Truth is not welcomed
Not even in poetry community
Though it does invade personal spaces…
Whether we like it or not….
I’m not goin to lie
Cos I don’t wanna be in a situation
Where I bring race and say sorry
For bringin up race in person especially
When he or she reads poems about
Anti melanin systems that cause a lot of
Melaninated people pain, suffer, better term is
Oppression…
I don’t care if my accounts
Are taken down
If I get banned
But what if in harsh reality
The offline part
Someone might tell on me
I got to stand my ground
And say no
You can’t say sorry
For speakin what’s real
If I get yell at, get stern at, get firm at,
If you don’t like what I said
Don’t you dare to ask me to take it back…
That’s why we have internet
And books
And places
To do a whole lot of diggin…
This woke
Is beautiful
To me
Yet it does make
Ignorance kill the
Truth tellers off the earth
Or slaughter them off the people’s bones…
I was told
To be careful
I blocked people
Who said I spread hate
I was racist
I am not…
I learn
I learn
I learn
Everyday
I spread messages
Like beautiful wildfire….
Can I be honest
With you?
Real honest?
I am afraid of
Those situations like that
When it comes to talkin about race
In totally different person
Not everyone is goin to have a discussion
Or the person will overheard something
About this topic or anythin that leads to
That extreme..beyond extreme..
I don’t wanna be in that position
Where I feel bad and get upset
Don’t know what to do
Cos I said somethin true
Or I did the right thing…
No position where I have to
Write a motherfuckin apologetic poem
Or a letter saying I’m sorry I learned
My lesson we’re all one race all kinds of shit
I don’t even want spokespersons to speak for me
Sayin I apologize…
Hell no..
💯✊🏿 ©️ Kai C. 7-17-23
I have similar poems like this.
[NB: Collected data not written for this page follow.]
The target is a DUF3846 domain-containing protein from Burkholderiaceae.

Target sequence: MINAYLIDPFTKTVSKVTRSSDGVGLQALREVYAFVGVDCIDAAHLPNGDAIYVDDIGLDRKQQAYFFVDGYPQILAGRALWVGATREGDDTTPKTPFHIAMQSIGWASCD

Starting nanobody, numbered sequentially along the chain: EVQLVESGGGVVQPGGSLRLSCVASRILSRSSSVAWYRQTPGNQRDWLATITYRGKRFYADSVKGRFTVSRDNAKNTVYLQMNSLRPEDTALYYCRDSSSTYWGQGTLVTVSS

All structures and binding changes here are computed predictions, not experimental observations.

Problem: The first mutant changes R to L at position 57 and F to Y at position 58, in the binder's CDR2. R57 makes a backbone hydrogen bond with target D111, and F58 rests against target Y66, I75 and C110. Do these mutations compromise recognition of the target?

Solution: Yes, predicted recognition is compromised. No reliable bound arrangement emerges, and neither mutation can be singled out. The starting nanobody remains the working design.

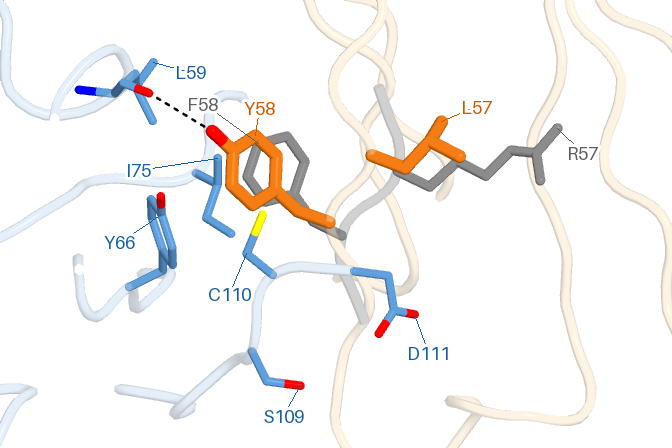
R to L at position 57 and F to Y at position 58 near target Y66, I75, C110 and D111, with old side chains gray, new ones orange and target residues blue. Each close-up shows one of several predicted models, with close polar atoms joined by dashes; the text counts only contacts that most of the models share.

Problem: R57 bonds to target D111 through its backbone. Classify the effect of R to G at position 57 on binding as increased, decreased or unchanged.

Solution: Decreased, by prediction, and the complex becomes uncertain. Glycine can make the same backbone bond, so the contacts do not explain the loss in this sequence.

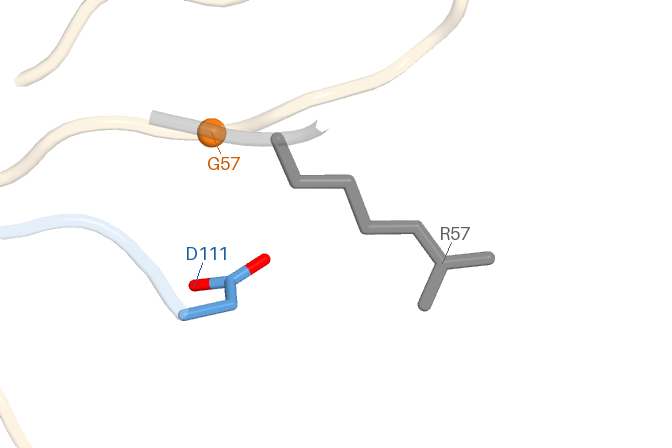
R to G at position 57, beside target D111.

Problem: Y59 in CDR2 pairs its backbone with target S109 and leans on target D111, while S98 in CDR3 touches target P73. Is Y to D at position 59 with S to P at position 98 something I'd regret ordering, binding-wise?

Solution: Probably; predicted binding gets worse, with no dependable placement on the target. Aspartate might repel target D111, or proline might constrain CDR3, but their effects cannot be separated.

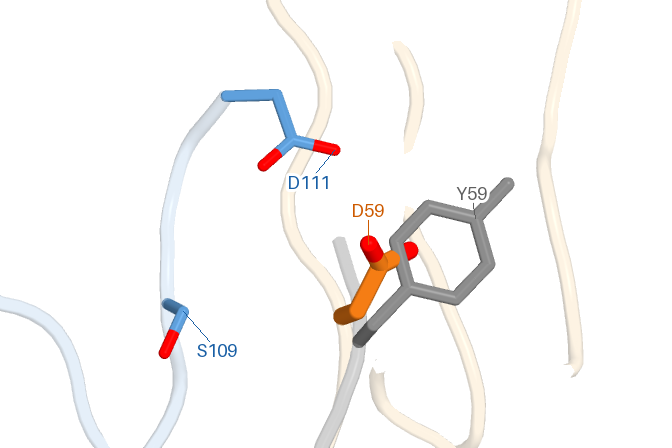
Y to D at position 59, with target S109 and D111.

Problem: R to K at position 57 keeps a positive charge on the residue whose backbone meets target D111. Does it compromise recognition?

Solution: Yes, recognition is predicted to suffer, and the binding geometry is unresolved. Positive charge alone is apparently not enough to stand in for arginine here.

I still think about this situation. These situations with the same scenarios can get a truth teller killed unfortunately. Nobody likes the truth. But what if the truth can save a life? I am afraid of someone making me a coward. I was told long ago not to post racism on social media because I would lose friends and something else might have happened. Honestly I don’t remember the rest. I didn’t listen as you can see. I feel like racism needs to be discussed more and more because it’s a problem. It’s always a problem. That’s why I help black people who read my poems only to educate them. And I want them to do their own research. My people are intelligent and I know they have common sense. I’m sure there are a lot of black poets who educate black people through poetry feel the same way I do. And it’s okay.